Aim of the exercise => Return all the data below as it stands, minus the pictures.

Records supplied =>
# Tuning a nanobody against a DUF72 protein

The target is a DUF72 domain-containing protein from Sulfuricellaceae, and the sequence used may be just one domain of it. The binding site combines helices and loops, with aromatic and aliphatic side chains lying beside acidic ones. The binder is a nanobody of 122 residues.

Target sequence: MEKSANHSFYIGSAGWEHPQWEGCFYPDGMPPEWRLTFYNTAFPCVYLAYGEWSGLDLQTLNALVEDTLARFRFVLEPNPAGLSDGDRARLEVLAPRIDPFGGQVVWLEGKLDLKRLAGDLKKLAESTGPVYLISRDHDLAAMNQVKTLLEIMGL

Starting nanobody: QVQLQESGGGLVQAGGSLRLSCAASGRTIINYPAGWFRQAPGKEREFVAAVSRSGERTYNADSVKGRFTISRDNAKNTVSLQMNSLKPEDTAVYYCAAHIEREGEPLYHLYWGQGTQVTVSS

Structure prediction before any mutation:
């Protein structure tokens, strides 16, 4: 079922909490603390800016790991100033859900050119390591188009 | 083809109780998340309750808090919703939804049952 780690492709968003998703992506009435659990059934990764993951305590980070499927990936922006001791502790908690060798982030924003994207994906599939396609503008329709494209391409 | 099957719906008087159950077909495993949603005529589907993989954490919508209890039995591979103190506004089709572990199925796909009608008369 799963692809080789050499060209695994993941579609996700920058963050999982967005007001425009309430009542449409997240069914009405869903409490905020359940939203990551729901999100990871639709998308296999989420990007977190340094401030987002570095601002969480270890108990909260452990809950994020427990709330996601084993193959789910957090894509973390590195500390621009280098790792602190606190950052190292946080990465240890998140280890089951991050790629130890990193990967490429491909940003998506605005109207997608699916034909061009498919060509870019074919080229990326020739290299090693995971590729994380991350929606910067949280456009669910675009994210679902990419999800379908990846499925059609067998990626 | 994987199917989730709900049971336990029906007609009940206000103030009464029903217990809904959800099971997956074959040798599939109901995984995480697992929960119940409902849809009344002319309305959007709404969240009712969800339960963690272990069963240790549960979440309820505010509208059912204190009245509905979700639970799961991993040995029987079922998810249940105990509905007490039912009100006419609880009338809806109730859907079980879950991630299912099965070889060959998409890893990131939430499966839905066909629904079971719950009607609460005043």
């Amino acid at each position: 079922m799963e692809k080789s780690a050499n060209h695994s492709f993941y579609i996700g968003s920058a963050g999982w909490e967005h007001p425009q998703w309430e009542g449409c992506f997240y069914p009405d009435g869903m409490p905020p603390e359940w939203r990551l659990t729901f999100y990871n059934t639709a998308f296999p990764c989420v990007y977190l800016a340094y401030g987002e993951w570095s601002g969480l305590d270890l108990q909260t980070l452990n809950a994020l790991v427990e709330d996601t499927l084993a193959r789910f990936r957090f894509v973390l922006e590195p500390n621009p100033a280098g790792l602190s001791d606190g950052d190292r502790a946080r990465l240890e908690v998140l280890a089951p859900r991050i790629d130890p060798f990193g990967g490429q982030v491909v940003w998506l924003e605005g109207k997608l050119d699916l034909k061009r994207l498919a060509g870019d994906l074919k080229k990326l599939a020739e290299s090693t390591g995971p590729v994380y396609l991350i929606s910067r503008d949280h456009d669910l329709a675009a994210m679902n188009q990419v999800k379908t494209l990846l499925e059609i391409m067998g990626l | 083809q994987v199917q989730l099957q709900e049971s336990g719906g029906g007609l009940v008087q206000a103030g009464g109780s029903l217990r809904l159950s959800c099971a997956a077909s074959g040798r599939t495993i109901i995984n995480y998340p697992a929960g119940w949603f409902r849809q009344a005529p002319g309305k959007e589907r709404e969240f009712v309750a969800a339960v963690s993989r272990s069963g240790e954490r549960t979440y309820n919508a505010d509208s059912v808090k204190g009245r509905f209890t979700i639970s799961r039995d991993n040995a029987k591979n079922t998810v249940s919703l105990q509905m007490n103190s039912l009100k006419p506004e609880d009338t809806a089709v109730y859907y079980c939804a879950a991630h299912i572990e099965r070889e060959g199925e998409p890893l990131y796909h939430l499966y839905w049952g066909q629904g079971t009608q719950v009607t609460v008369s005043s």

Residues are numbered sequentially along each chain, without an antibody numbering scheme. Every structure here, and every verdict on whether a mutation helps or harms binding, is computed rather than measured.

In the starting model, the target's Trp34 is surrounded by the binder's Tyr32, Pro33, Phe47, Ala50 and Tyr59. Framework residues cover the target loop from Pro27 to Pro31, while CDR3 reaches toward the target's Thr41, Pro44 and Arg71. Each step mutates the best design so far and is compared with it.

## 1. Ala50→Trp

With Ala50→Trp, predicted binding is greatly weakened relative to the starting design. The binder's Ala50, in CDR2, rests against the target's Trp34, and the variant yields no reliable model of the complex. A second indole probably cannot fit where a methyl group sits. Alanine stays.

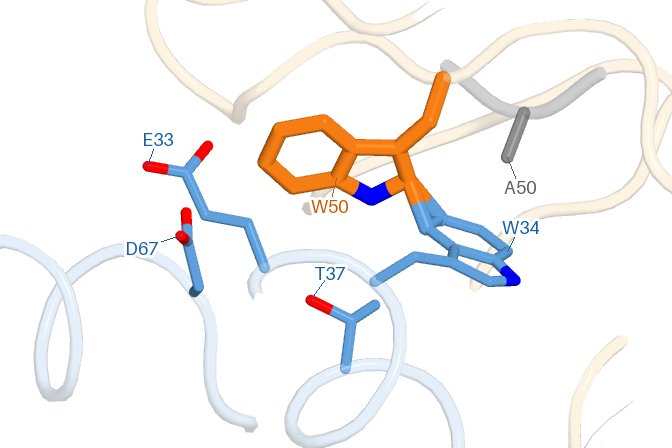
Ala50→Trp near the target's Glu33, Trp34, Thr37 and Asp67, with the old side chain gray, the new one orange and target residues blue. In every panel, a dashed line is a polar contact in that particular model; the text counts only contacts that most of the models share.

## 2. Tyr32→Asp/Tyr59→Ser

Output of the task =>
# Tuning a nanobody against a DUF72 protein

The target is a DUF72 domain-containing protein from Sulfuricellaceae, and the sequence used may be just one domain of it. The binding site combines helices and loops, with aromatic and aliphatic side chains lying beside acidic ones. The binder is a nanobody of 122 residues.

Target sequence: MEKSANHSFYIGSAGWEHPQWEGCFYPDGMPPEWRLTFYNTAFPCVYLAYGEWSGLDLQTLNALVEDTLARFRFVLEPNPAGLSDGDRARLEVLAPRIDPFGGQVVWLEGKLDLKRLAGDLKKLAESTGPVYLISRDHDLAAMNQVKTLLEIMGL

Starting nanobody: QVQLQESGGGLVQAGGSLRLSCAASGRTIINYPAGWFRQAPGKEREFVAAVSRSGERTYNADSVKGRFTISRDNAKNTVSLQMNSLKPEDTAVYYCAAHIEREGEPLYHLYWGQGTQVTVSS

Structure prediction before any mutation:
């Protein structure tokens, strides 16, 4: 079922909490603390800016790991100033859900050119390591188009 | 083809109780998340309750808090919703939804049952 780690492709968003998703992506009435659990059934990764993951305590980070499927990936922006001791502790908690060798982030924003994207994906599939396609503008329709494209391409 | 099957719906008087159950077909495993949603005529589907993989954490919508209890039995591979103190506004089709572990199925796909009608008369 799963692809080789050499060209695994993941579609996700920058963050999982967005007001425009309430009542449409997240069914009405869903409490905020359940939203990551729901999100990871639709998308296999989420990007977190340094401030987002570095601002969480270890108990909260452990809950994020427990709330996601084993193959789910957090894509973390590195500390621009280098790792602190606190950052190292946080990465240890998140280890089951991050790629130890990193990967490429491909940003998506605005109207997608699916034909061009498919060509870019074919080229990326020739290299090693995971590729994380991350929606910067949280456009669910675009994210679902990419999800379908990846499925059609067998990626 | 994987199917989730709900049971336990029906007609009940206000103030009464029903217990809904959800099971997956074959040798599939109901995984995480697992929960119940409902849809009344002319309305959007709404969240009712969800339960963690272990069963240790549960979440309820505010509208059912204190009245509905979700639970799961991993040995029987079922998810249940105990509905007490039912009100006419609880009338809806109730859907079980879950991630299912099965070889060959998409890893990131939430499966839905066909629904079971719950009607609460005043």
């Amino acid at each position: 079922m799963e692809k080789s780690a050499n060209h695994s492709f993941y579609i996700g968003s920058a963050g999982w909490e967005h007001p425009q998703w309430e009542g449409c992506f997240y069914p009405d009435g869903m409490p905020p603390e359940w939203r990551l659990t729901f999100y990871n059934t639709a998308f296999p990764c989420v990007y977190l800016a340094y401030g987002e993951w570095s601002g969480l305590d270890l108990q909260t980070l452990n809950a994020l790991v427990e709330d996601t499927l084993a193959r789910f990936r957090f894509v973390l922006e590195p500390n621009p100033a280098g790792l602190s001791d606190g950052d190292r502790a946080r990465l240890e908690v998140l280890a089951p859900r991050i790629d130890p060798f990193g990967g490429q982030v491909v940003w998506l924003e605005g109207k997608l050119d699916l034909k061009r994207l498919a060509g870019d994906l074919k080229k990326l599939a020739e290299s090693t390591g995971p590729v994380y396609l991350i929606s910067r503008d949280h456009d669910l329709a675009a994210m679902n188009q990419v999800k379908t494209l990846l499925e059609i391409m067998g990626l | 083809q994987v199917q989730l099957q709900e049971s336990g719906g029906g007609l009940v008087q206000a103030g009464g109780s029903l217990r809904l159950s959800c099971a997956a077909s074959g040798r599939t495993i109901i995984n995480y998340p697992a929960g119940w949603f409902r849809q009344a005529p002319g309305k959007e589907r709404e969240f009712v309750a969800a339960v963690s993989r272990s069963g240790e954490r549960t979440y309820n919508a505010d509208s059912v808090k204190g009245r509905f209890t979700i639970s799961r039995d991993n040995a029987k591979n079922t998810v249940s919703l105990q509905m007490n103190s039912l009100k006419p506004e609880d009338t809806a089709v109730y859907y079980c939804a879950a991630h299912i572990e099965r070889e060959g199925e998409p890893l990131y796909h939430l499966y839905w049952g066909q629904g079971t009608q719950v009607t609460v008369s005043s």

Residues are numbered sequentially along each chain, without an antibody numbering scheme. Every structure here, and every verdict on whether a mutation helps or harms binding, is computed rather than measured.

In the starting model, the target's Trp34 is surrounded by the binder's Tyr32, Pro33, Phe47, Ala50 and Tyr59. Framework residues cover the target loop from Pro27 to Pro31, while CDR3 reaches toward the target's Thr41, Pro44 and Arg71. Each step mutates the best design so far and is compared with it.

## 1. Ala50→Trp

With Ala50→Trp, predicted binding is greatly weakened relative to the starting design. The binder's Ala50, in CDR2, rests against the target's Trp34, and the variant yields no reliable model of the complex. A second indole probably cannot fit where a methyl group sits. Alanine stays.

Ala50→Trp near the target's Glu33, Trp34, Thr37 and Asp67, with the old side chain gray, the new one orange and target residues blue. In every panel, a dashed line is a polar contact in that particular model; the text counts only contacts that most of the models share.

## 2. Tyr32→Asp/Tyr59→Ser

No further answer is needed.